Description of the task: Could you report every line from the entries that includes the word "SSEEEFSKAFHGLKDSLEEYIKRLLRKYRRKMRKEGASKKDIRKFRKLKRALRYAKLDARAYKKGEIDKAMDYFFKALDLVMEVLDD"?

Records excerpted from a collection:

-.-.-

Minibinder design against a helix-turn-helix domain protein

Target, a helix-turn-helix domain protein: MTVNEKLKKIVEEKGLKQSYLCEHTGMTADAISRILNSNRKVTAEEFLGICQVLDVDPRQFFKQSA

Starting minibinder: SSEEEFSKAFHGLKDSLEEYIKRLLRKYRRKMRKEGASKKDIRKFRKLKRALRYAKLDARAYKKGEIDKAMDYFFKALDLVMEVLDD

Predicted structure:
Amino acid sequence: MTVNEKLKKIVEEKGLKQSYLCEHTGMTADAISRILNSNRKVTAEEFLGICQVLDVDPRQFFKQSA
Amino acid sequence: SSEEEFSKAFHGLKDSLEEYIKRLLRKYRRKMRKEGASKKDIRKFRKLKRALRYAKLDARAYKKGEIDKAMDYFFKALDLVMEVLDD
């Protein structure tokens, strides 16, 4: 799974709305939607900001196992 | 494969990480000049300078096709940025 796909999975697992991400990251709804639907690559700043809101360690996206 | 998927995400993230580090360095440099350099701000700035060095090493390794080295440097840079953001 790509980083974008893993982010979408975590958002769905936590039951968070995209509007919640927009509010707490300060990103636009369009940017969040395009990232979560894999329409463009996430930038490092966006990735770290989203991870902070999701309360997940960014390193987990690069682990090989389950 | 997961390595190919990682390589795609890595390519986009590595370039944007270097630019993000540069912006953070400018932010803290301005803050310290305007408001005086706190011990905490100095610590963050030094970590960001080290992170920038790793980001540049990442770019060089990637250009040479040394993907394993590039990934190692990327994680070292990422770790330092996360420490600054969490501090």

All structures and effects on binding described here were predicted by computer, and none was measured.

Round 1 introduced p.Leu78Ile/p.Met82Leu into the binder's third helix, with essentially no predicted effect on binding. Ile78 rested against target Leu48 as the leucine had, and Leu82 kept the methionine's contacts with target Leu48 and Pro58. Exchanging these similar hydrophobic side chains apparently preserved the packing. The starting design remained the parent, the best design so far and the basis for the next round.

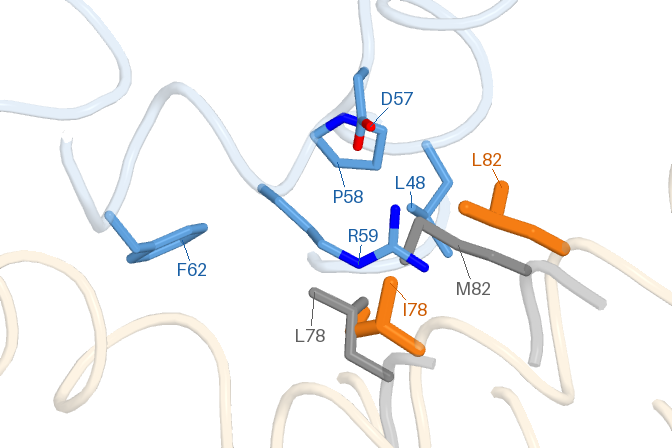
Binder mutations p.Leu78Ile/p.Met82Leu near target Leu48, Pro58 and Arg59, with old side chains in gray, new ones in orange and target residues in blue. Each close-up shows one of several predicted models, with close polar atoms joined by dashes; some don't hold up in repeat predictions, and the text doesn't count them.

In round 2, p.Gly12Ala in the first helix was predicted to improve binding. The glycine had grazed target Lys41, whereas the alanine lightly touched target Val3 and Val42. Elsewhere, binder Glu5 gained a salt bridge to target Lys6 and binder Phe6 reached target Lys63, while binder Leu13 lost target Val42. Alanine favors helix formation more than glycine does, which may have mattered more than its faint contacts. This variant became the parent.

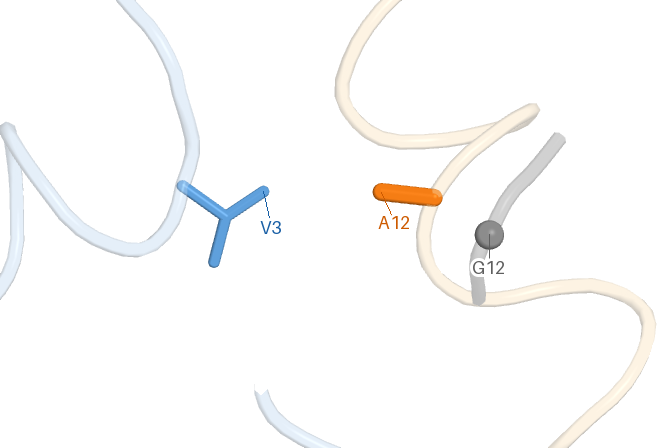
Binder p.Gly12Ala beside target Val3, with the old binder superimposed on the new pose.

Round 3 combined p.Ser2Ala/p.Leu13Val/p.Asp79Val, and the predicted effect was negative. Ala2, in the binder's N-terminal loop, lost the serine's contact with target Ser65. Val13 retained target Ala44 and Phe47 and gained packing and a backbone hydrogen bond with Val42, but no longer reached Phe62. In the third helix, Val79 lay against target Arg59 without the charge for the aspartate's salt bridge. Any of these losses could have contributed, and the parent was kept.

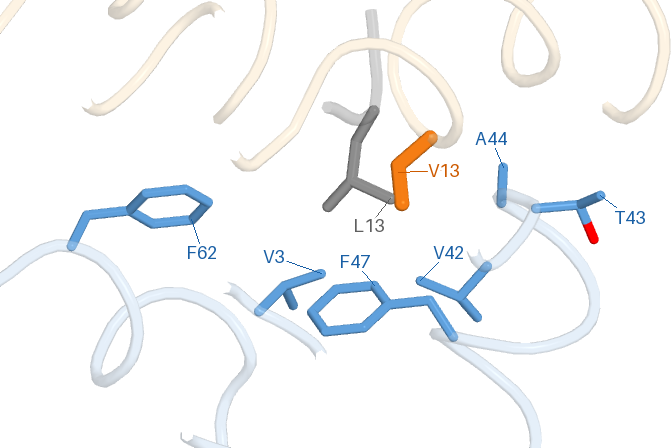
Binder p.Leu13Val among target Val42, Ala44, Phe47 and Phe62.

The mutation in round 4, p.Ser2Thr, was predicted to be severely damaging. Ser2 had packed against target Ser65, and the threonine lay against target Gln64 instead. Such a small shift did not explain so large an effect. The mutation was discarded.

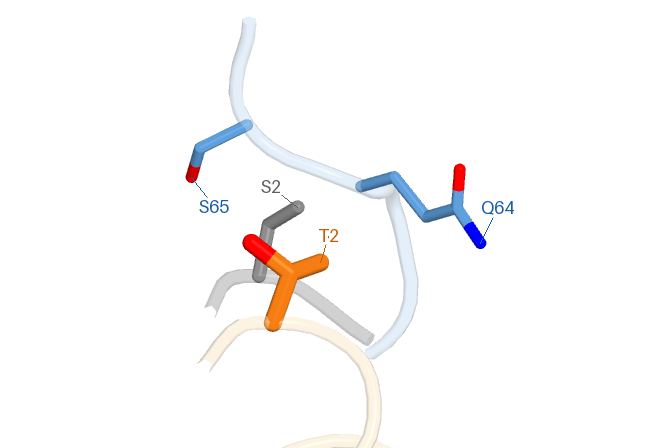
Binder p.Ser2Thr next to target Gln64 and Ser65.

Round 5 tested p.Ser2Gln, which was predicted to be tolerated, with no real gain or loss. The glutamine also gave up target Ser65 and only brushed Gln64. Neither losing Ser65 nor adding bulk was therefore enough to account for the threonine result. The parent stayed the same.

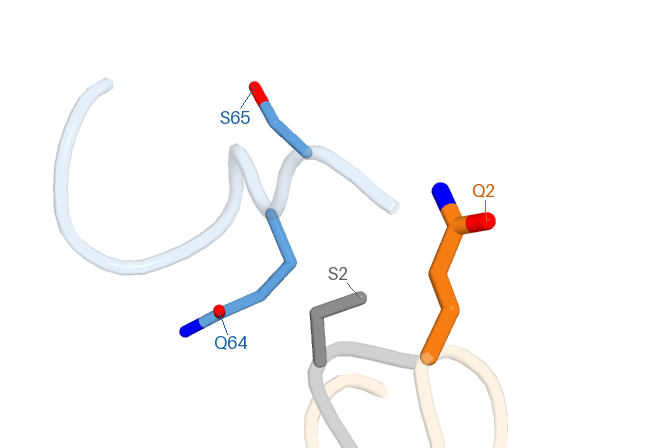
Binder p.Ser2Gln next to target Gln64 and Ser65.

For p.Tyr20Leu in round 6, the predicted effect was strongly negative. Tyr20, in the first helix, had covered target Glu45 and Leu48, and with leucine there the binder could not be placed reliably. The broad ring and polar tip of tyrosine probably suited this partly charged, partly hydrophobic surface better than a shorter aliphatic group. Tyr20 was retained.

-.-.-

Result of this exercise:
Starting minibinder: SSEEEFSKAFHGLKDSLEEYIKRLLRKYRRKMRKEGASKKDIRKFRKLKRALRYAKLDARAYKKGEIDKAMDYFFKALDLVMEVLDD
Amino acid sequence: SSEEEFSKAFHGLKDSLEEYIKRLLRKYRRKMRKEGASKKDIRKFRKLKRALRYAKLDARAYKKGEIDKAMDYFFKALDLVMEVLDD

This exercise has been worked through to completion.